The call might have been made to decommission five over-the-hill nuclear reactors, but the problem remains of where to dispose of their total 26,820 tons of radioactive waste.
The plant operators have yet to find disposal sites, and few local governments are expected to volunteer to store the waste on their properties.
The decommissioning plans for the five reactors that first went into service more than 40 years ago was green-lighted by the Nuclear Regulation Authority on April 19.
It is the first NRA approval for decommissioning since the 2011 Fukushima nuclear disaster triggered by the Great East Japan earthquake and tsunami.
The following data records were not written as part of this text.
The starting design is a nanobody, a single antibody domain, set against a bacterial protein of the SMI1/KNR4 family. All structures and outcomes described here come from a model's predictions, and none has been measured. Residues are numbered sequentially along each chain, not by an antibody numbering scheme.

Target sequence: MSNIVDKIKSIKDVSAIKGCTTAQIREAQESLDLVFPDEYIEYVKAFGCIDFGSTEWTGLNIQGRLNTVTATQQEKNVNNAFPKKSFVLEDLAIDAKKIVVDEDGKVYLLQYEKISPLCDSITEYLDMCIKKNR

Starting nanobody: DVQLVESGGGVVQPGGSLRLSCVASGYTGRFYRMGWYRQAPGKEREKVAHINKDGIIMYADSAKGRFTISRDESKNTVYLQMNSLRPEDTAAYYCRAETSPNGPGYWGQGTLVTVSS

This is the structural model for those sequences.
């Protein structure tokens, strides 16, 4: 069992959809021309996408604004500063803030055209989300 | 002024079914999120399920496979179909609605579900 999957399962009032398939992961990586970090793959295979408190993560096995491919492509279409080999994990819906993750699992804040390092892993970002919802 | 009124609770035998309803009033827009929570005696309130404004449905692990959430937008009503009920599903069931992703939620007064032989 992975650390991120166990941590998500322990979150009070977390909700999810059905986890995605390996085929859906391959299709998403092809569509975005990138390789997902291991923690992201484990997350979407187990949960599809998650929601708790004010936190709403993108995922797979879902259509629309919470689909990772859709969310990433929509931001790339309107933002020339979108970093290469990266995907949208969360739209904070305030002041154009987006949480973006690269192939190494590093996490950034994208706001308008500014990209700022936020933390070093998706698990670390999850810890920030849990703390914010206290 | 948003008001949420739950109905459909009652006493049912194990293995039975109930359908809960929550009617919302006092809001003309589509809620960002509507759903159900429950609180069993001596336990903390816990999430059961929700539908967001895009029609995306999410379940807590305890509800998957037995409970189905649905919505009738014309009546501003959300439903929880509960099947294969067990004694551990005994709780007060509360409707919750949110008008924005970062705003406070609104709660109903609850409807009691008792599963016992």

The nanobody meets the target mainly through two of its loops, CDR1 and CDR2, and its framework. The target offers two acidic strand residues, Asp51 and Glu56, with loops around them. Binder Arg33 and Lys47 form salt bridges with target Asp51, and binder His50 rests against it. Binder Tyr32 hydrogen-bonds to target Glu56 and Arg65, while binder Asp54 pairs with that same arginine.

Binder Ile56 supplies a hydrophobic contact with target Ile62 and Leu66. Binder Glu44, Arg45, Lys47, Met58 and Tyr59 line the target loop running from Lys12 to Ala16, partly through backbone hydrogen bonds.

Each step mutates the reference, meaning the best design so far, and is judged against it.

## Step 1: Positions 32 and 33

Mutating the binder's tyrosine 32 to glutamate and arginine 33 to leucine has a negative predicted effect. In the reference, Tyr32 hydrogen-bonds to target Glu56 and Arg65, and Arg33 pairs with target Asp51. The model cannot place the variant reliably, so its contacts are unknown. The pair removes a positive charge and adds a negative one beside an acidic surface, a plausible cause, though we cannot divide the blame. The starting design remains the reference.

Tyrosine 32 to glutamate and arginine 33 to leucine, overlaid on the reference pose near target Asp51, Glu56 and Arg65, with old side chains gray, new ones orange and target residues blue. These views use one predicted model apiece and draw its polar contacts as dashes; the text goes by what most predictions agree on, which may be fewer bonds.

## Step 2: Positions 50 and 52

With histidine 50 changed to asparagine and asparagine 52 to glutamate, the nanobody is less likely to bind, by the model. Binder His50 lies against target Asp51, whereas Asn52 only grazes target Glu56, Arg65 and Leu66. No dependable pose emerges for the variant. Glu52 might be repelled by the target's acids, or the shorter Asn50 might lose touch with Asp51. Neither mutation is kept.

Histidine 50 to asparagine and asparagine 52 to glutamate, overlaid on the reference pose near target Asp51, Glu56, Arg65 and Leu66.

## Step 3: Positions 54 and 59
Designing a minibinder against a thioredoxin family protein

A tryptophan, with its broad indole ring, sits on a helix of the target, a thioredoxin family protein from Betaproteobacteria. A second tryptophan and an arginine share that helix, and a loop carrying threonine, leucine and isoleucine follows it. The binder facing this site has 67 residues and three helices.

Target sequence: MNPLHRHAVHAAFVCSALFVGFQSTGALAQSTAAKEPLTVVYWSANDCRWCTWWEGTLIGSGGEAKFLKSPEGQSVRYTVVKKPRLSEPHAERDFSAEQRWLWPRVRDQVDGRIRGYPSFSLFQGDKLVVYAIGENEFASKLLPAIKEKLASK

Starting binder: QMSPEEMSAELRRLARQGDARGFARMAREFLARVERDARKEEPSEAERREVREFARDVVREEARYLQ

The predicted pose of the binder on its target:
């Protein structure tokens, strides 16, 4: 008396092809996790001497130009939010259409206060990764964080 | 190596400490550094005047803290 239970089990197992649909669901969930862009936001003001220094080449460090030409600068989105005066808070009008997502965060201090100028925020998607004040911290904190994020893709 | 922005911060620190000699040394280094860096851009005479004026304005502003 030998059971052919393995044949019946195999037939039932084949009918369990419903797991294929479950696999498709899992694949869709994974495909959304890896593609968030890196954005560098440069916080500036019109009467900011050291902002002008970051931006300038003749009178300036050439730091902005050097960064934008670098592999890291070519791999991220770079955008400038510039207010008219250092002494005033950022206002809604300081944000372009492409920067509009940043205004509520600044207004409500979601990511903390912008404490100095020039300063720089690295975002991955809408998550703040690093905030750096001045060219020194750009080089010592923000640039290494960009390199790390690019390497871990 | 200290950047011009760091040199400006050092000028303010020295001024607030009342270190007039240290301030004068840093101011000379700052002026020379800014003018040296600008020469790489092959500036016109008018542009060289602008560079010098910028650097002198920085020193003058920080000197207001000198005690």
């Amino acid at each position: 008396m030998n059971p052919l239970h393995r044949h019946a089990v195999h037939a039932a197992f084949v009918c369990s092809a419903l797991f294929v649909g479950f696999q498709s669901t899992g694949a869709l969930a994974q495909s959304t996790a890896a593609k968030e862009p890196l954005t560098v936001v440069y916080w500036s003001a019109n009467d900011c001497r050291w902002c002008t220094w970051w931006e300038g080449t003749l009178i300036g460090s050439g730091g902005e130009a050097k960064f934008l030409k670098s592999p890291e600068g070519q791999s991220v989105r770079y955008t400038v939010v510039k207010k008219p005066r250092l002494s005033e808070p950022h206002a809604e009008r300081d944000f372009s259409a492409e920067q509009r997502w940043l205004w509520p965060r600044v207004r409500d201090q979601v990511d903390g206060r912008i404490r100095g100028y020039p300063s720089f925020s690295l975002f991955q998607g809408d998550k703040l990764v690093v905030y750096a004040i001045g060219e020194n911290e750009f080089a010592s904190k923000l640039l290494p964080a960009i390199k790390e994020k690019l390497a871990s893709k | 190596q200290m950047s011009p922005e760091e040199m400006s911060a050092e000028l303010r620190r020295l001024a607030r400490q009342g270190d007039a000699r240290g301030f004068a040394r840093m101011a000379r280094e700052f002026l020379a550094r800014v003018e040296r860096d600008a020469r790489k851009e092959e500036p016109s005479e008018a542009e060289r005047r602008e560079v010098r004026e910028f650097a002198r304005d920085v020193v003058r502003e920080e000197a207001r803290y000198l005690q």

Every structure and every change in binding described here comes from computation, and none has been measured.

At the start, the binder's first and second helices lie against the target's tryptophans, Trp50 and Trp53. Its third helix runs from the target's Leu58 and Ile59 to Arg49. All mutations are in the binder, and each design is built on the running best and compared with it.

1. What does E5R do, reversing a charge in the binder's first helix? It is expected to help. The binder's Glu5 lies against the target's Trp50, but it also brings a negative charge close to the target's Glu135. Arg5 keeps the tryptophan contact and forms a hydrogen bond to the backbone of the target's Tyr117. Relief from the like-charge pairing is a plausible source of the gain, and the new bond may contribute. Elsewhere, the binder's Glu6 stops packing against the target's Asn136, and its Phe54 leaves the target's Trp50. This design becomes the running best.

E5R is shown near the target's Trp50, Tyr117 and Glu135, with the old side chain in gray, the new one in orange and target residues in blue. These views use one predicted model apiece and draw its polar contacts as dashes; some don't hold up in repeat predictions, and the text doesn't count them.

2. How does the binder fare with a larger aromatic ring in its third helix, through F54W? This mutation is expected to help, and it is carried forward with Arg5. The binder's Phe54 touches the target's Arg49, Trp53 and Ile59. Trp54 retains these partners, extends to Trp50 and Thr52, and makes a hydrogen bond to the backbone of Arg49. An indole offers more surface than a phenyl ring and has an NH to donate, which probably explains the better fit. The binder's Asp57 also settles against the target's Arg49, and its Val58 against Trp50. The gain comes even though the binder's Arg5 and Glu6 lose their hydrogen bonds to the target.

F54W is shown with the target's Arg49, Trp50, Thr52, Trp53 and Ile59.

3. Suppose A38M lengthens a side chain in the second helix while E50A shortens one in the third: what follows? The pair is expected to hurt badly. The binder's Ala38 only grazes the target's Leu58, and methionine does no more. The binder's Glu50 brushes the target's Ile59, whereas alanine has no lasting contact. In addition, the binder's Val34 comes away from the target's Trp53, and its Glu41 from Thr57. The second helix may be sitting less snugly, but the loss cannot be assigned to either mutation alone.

That disaster led to a new regulation putting a 40-year cap, in principle, on the operating life span of reactors.
The reactors to be decommissioned are the No. 1 reactor at Japan Atomic Power Co.’s Tsuruga plant in Fukui Prefecture; the No. 1 reactor at Kyushu Electric Power Co.’s Genkai plant in Saga Prefecture; the No. 1 and No. 2 reactors at Kansai Electric Power Co.’s Mihama plant in Fukui Prefecture; and the No. 1 reactor at Chugoku Electric Power Co.’s Shimane plant in Shimane Prefecture.
The decommissioning will be completed between fiscal 2039 and fiscal 2045 at a total cost of 178.9 billion yen ($1.64 billion), according to the utilities.
In the process, the projects are expected to produce 26,820 tons of radioactive waste–reactors and pipes included.
An additional 40,300 tons of waste, such as scrap construction material, will be handled as nonradioactive waste due to radiation doses deemed lower than the government safety limit.
Securing disposal sites for radioactive waste has proved a big headache for utilities.
About 110 tons of relatively high-level in potency radioactive waste, including control rods, are projected to pile up from the decommissioning of the No. 1 reactor at the Mihama plant.
Such waste needs to be buried underground deeper than 70 meters from the surface and managed for 100,000 years, according to the NRA’s guidelines.
In addition, the decommissioning of the same reactor will generate 2,230 tons of less toxic waste as well, including pipes and steam generators.
Under the current setup, utilities must secure disposal sites on their own.
Kansai Electric, the operator of the Mihama plant, has pledged to find a disposal site “by the time the decommissioning is completed.”
But Fukui Prefecture, which hosts that plant and others, is demanding the waste from the Mihama facility be disposed of outside its borders.
The project to dismantle the reactor and other facilities has been postponed at Japan Atomic Power’s Tokai plant in Ibaraki Prefecture because the company could not find a disposal site for the relatively high-level waste.
The decommissioning of the reactor had been under way there since before the Fukushima disaster.
The expected difficulty of securing disposal sites could jeopardize the decommissioning timetable, experts say.
Even finding a disposal site for waste that will be handled as nonradioactive has made little headway.
What is more daunting is the hunt for a place to store high-level radioactive waste that will be generated during the reprocessing of spent fuel, they said.